Your goal:
Every line below that carries the word "Amino" needs to be copied.

※ ※ ※

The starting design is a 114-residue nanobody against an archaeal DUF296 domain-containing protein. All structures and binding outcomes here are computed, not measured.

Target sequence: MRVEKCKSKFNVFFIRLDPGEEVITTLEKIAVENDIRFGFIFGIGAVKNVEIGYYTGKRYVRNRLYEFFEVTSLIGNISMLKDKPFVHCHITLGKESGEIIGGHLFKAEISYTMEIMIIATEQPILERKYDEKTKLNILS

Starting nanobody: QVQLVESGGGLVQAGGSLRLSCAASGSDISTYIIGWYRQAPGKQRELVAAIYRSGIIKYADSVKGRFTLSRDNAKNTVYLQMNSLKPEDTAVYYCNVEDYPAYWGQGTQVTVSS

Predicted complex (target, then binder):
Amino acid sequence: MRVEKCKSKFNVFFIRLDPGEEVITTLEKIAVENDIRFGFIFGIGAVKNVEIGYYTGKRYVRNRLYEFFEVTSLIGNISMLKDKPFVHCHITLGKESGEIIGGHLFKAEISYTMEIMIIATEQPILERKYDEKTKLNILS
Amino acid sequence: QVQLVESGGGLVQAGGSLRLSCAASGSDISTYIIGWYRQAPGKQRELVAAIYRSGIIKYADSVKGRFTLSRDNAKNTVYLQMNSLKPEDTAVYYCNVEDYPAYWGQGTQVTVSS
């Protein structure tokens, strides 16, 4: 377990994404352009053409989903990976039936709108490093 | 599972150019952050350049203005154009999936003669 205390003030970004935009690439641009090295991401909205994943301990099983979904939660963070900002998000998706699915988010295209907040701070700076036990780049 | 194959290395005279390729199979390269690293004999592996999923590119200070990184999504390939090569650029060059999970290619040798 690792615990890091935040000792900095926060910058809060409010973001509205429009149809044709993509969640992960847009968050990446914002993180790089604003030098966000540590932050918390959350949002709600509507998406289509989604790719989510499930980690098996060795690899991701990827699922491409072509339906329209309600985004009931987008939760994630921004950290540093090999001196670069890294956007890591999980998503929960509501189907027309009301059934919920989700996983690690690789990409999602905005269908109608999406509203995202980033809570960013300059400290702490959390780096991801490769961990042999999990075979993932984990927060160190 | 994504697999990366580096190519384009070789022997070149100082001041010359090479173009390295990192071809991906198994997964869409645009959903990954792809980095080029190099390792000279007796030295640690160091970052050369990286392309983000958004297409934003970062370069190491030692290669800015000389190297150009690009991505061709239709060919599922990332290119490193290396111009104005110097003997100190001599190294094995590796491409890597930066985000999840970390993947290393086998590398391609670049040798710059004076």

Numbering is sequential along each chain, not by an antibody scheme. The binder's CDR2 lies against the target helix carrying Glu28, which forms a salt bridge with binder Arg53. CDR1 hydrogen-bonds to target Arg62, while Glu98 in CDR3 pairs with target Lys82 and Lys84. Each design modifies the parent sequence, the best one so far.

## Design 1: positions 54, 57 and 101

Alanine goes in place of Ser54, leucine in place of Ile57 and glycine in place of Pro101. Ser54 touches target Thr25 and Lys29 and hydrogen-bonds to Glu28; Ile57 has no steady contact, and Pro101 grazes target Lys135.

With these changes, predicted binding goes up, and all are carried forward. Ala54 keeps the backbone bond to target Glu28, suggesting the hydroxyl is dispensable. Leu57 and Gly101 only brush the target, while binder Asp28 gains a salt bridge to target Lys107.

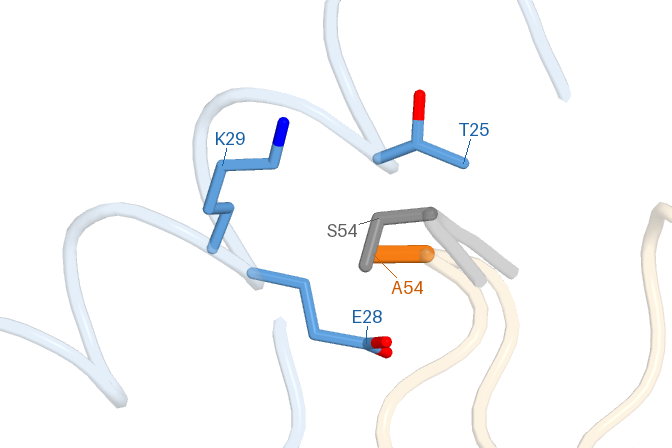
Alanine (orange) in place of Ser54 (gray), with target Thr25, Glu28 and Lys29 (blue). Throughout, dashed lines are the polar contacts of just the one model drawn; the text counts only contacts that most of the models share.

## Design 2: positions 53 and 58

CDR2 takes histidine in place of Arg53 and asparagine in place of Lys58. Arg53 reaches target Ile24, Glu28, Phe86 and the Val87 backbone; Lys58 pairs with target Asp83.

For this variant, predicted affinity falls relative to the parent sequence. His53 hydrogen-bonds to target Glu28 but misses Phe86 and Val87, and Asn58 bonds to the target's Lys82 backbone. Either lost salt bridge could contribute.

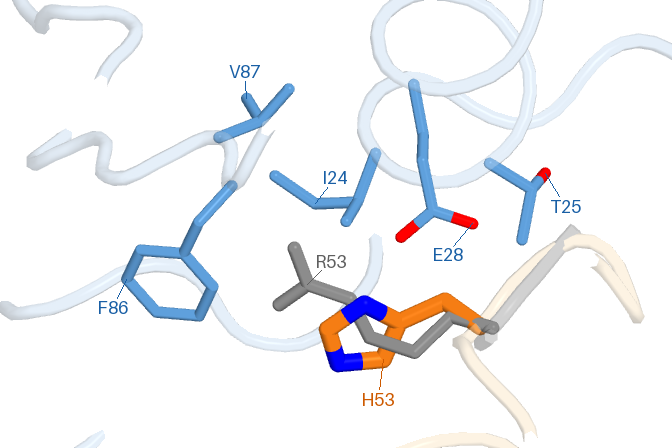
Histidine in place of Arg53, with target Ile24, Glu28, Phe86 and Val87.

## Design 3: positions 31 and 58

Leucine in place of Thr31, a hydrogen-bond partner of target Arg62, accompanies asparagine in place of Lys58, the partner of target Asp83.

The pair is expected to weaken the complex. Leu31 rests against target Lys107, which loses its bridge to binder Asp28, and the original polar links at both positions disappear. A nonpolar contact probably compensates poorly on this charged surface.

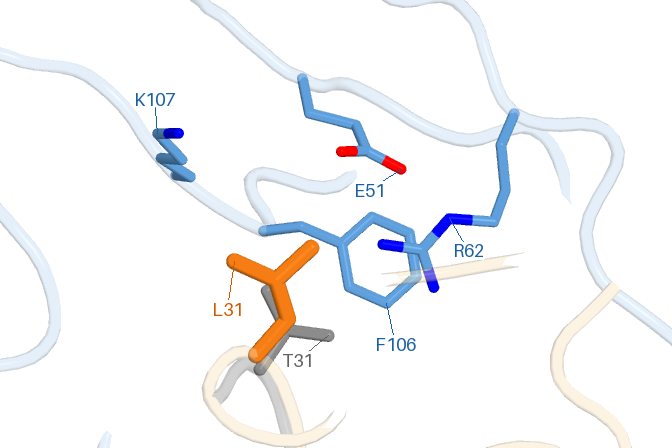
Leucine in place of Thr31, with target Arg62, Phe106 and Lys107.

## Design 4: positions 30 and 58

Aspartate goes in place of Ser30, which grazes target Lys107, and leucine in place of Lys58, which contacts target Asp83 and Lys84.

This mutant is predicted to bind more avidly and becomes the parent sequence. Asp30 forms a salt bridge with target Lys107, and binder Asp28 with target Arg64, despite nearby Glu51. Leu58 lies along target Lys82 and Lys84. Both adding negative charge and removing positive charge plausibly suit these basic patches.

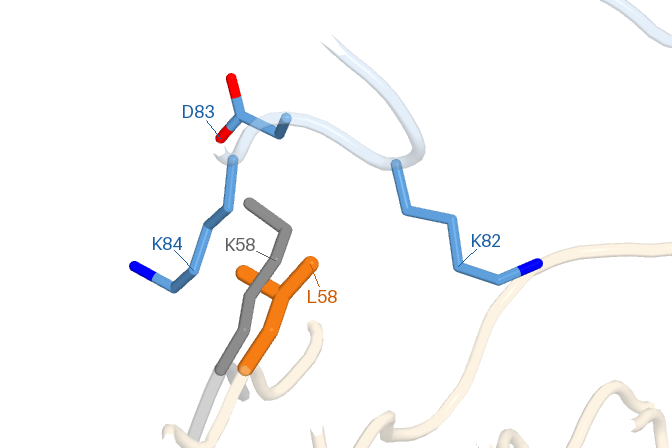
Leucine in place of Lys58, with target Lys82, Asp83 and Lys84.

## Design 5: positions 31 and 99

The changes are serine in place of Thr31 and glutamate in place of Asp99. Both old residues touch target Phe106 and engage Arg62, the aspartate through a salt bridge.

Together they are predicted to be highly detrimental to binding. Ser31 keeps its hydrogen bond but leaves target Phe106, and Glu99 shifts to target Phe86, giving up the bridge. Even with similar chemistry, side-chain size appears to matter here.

※ ※ ※

Result of the task:
Amino acid sequence: MRVEKCKSKFNVFFIRLDPGEEVITTLEKIAVENDIRFGFIFGIGAVKNVEIGYYTGKRYVRNRLYEFFEVTSLIGNISMLKDKPFVHCHITLGKESGEIIGGHLFKAEISYTMEIMIIATEQPILERKYDEKTKLNILS
Amino acid sequence: QVQLVESGGGLVQAGGSLRLSCAASGSDISTYIIGWYRQAPGKQRELVAAIYRSGIIKYADSVKGRFTLSRDNAKNTVYLQMNSLKPEDTAVYYCNVEDYPAYWGQGTQVTVSS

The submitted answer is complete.